Labour also wants to “build human rights and social justice into trade policy.” The party’s manifesto says that it will ensure that any trade agreements it makes will not undermine human rights and labour standards and that U.K. Export Finance support is not available to companies engaged in bribery or corrupt practices. It would also scrap parallel investor-state dispute systems for multinational corporations. These are agreements that enable companies to take legal action against governments if, for example, a country seizes an investment or passes new laws which make it worthless (such as subsequently banning a product that the company produces). Instead, it says that it “will open a dialogue with trading partners on alternative options that provide investor protection while guaranteeing equality before the law.”

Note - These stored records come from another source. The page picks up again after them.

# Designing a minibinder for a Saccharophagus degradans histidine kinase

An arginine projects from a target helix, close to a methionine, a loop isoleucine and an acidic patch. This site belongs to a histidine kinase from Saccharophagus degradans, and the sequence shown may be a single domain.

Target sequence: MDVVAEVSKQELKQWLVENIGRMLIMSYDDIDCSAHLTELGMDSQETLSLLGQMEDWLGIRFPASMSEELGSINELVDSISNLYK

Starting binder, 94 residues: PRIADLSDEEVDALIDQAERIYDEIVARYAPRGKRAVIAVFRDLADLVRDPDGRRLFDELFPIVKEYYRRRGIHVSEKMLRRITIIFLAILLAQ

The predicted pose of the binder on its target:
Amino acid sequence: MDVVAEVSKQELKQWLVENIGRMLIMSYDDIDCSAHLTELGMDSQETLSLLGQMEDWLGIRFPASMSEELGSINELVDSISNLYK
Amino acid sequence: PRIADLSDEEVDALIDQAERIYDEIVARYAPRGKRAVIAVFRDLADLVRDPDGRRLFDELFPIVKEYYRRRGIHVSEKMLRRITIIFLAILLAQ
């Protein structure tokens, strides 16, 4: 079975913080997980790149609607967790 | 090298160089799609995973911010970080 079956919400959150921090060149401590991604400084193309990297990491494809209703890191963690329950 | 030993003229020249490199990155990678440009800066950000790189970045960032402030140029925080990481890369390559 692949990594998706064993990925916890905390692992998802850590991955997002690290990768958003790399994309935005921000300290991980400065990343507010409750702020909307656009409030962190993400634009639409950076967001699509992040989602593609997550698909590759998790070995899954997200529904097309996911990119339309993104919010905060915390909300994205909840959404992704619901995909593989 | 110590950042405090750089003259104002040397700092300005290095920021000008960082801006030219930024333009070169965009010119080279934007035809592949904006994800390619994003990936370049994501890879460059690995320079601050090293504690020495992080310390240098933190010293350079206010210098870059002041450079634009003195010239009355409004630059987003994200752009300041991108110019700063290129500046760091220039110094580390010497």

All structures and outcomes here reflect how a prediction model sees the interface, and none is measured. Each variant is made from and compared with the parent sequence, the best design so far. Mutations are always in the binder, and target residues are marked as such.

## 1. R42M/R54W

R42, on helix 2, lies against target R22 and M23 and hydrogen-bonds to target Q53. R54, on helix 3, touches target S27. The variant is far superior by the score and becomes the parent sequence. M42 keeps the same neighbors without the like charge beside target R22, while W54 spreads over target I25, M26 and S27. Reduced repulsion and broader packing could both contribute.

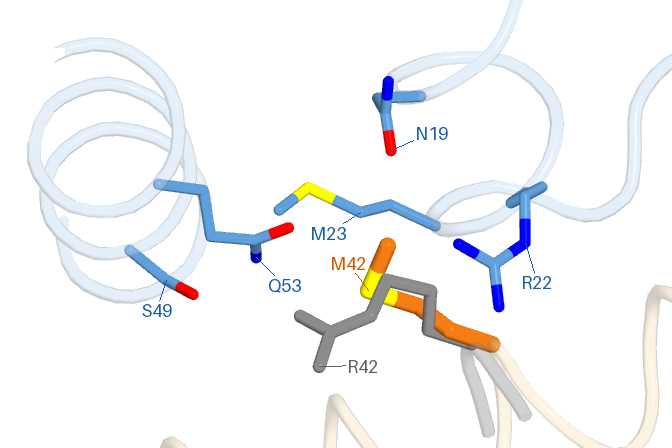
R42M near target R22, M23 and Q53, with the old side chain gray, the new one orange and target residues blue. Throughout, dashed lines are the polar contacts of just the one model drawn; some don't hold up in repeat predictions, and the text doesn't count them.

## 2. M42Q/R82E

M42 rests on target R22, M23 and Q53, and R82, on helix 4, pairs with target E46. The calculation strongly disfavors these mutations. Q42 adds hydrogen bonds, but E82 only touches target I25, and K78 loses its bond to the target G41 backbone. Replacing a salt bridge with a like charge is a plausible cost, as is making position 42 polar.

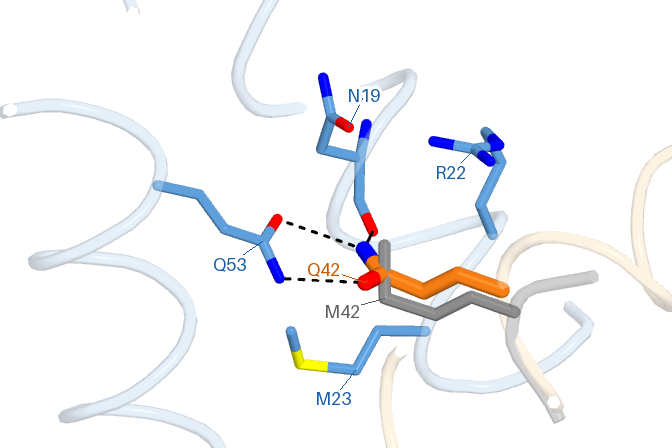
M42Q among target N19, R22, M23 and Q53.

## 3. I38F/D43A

More generally, the party wants to tighten the rules governing corporate accountability for abuses in global supply chains by enforcing the provisions of the Modern Slavery Act, especially with regard to reporting on due diligence in supply chains (the Tories are also keen to encourage other countries to follow the U.K.’s lead). Labour also wants to extend the remit of the Groceries Code Adjudicator, the body that oversees the relationship between supermarkets and suppliers, beyond direct suppliers to ensure fair treatment for all those producing goods for the United Kingdom’s largest supermarkets.

Making better use of government’s bargaining power when awarding contracts to private companies is another Labour pledge, and the party is ready to exert pressure on contractors (both working on behalf of central and local government) to follow fair and ethical corporate practices in exchange for a slice of the annual £200bn bill that the government spends on procuring their services. For example, Labour will re?quire contracting firms to pay their taxes in full, recognise trade unions, respect workers’ rights and equal opportunities, protect the environment, provide training, and reduce boardroom pay excesses by moving toward a 20:1 gap between the highest and lowest paid employees.

Labour will also use government procurement to ensure that anyone bidding for a government contract pays its own suppliers within 30 days, while also developing a version of the Australian system of binding arbitration and fines for persistent late-payers.

The reaction to both manifestos from business has been mixed, with the real issue that companies want assurance on—what shape Brexit will take—being side-lined by an early snap election. The pro-business Confederation of British Industry (CBI) bemoans the “stifling new rules, regulations, and burdens on firms” that Labour will introduce if elected and so has thrown its support (unsurprisingly) behind the Tories, though with some caveats (it is not keen on companies having to face prescriptive rules about executive pay disclosure and worker representation on boards, for example).

However, Stephen Martin, director general of business lobby group the Institute of Directors, is unimpressed with much of what either party has to offer. “Although this is a short election campaign, businesses have been deluged with policy proposals, and it is a criticism of politicians of all parties that pledges have been made with seemingly little thought of the consequences,” he says. “Unfortunately, the election has turned into a bit of an arms race, where parties compete to out-promise each other.”